Santa Ana Begins War on Street Vendors Before Any Ordinance is Heard
Some quisling culero writing up a fruit vendor on the corner of Sherry Lane and 17th Street
Last week, the SanTana City Council shelved a hearing on a proposed ordinance that would effectively wipe out the city's decades-long food scene by regulating it to death. Councilmembers told staff to do more research over the next 30 days, with Sal Tinajero insisting to a skeptical audience that he thinks the trucks are an "integral part of Santa Ana's identity."
But over the weekend, reports came in to the Weekly that code enforcement cracked down especially hard on the tamaleros, flower vendors, fruit carts, backyard restaurants and chorizeros that make life in SanTana's barrios an eternal moveable feast. Witnesses told the Weekly that many vendors got citations for selling without a license, while another said they say flowers in the back of a code enforcement officer's truck—most likely after getting confiscated from a vendor. A quick drive through town also saw taco trucks that had long parked in one spot no longer there, and other loncheras turn off their scrolling marquees for fear of attracting unwanted attention from the jura.

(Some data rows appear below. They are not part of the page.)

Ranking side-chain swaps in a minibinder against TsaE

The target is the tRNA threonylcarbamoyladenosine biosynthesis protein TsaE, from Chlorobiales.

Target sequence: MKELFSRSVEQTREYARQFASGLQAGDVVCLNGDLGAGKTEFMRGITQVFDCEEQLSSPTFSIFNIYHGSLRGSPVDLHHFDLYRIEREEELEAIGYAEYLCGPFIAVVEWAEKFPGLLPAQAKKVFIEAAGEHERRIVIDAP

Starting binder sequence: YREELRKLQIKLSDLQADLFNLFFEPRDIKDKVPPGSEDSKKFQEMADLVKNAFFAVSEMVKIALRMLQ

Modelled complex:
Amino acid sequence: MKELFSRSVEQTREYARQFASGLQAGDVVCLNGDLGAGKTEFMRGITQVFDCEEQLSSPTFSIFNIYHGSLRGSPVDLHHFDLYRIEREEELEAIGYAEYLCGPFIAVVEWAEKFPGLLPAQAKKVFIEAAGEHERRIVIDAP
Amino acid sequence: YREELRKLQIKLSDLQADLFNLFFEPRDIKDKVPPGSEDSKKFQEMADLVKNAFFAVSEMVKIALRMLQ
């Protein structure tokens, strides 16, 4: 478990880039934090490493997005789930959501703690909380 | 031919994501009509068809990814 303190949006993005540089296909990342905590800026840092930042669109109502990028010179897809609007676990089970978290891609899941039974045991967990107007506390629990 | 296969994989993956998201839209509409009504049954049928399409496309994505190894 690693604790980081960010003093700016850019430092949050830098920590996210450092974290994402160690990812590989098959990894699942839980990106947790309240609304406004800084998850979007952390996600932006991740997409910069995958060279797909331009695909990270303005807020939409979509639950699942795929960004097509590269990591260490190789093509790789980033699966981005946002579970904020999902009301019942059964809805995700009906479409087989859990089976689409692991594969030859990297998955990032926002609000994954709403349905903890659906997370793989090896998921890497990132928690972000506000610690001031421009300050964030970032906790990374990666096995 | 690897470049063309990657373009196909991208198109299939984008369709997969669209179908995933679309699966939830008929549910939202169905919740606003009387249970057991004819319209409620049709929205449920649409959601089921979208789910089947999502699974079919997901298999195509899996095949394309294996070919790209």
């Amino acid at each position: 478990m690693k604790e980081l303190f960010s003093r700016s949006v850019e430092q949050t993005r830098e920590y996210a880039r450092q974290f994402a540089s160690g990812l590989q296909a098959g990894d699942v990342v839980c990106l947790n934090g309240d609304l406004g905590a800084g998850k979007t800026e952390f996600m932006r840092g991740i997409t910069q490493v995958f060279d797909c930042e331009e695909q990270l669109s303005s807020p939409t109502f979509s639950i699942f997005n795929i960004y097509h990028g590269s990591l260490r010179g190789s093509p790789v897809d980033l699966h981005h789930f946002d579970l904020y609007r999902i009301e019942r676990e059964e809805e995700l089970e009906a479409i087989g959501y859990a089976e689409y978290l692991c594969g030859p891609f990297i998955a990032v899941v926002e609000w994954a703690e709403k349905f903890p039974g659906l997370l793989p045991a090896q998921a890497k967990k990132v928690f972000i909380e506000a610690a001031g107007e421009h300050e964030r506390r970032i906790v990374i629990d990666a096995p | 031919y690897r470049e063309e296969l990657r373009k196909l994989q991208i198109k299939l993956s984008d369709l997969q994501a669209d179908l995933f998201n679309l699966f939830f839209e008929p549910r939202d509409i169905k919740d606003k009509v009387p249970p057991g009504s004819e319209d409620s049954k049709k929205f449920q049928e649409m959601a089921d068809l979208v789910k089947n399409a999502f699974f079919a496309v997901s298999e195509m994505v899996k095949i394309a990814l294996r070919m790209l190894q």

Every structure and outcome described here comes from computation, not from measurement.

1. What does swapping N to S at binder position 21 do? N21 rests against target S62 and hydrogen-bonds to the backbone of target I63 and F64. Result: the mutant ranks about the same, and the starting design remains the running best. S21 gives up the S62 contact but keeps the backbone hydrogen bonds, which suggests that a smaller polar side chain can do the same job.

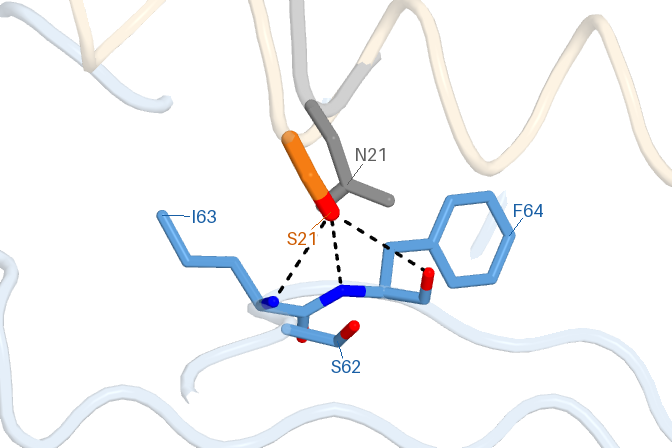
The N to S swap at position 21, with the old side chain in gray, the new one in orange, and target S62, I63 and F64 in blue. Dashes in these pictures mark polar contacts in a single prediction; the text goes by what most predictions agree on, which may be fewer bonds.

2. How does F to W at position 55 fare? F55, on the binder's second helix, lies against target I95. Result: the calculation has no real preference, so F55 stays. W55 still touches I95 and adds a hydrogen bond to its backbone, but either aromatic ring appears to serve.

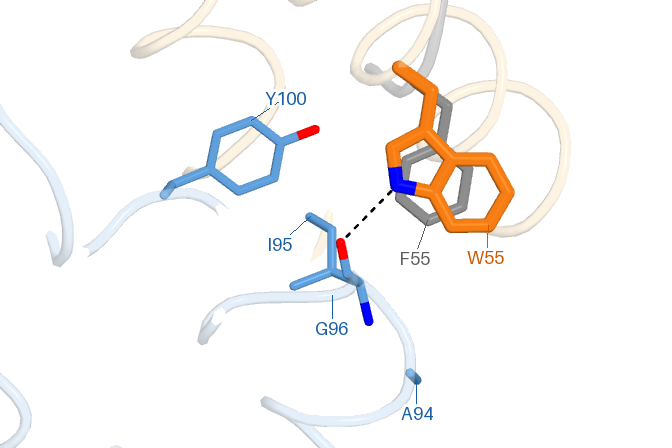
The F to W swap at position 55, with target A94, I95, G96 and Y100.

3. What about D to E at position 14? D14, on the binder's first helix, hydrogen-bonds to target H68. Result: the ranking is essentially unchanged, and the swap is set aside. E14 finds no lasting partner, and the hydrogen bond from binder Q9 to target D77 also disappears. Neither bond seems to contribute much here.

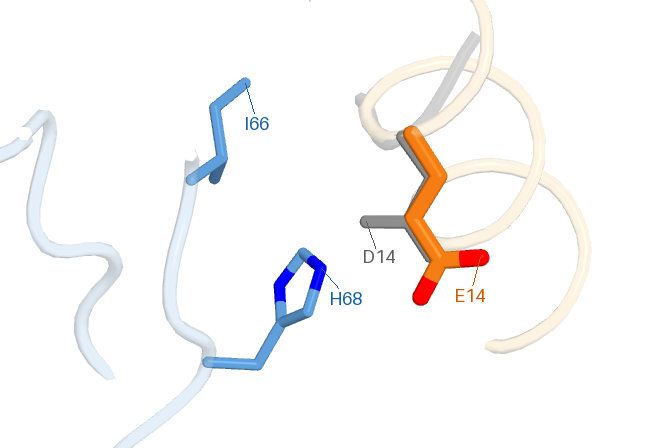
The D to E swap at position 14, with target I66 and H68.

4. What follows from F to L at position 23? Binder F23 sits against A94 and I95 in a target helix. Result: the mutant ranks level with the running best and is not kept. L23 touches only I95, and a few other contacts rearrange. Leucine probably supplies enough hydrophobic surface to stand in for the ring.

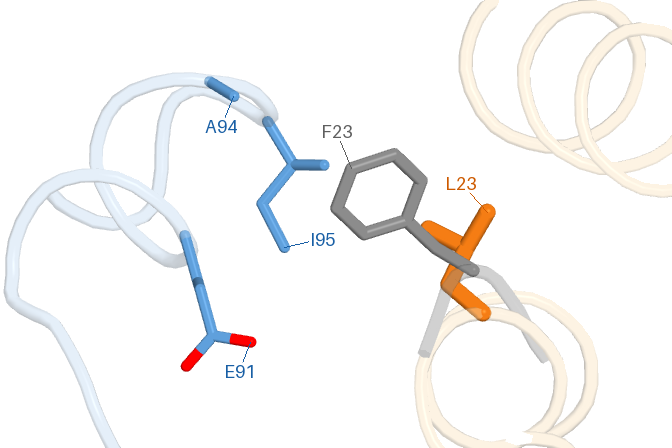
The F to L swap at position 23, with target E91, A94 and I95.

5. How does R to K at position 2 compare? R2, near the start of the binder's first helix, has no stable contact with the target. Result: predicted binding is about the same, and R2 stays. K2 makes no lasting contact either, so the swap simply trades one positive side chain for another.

Meanwhile, SanTana has experienced four murders in a week (two in neighborhoods near downtown), and the police officer's union have hijacked democracy—but cracking down on the mango lady is FAR more important, amiright?
The sweep has vendors frightened but undeterred. "All I want to do is sell food to my customers," said one carnitas cart owner who not only asked for anonymity, but also requested we not share their location. "I feed working people, and I make sure they clean up after themselves. So how am I a criminal?"
Ask your elected vendidos on the SanTana City Council.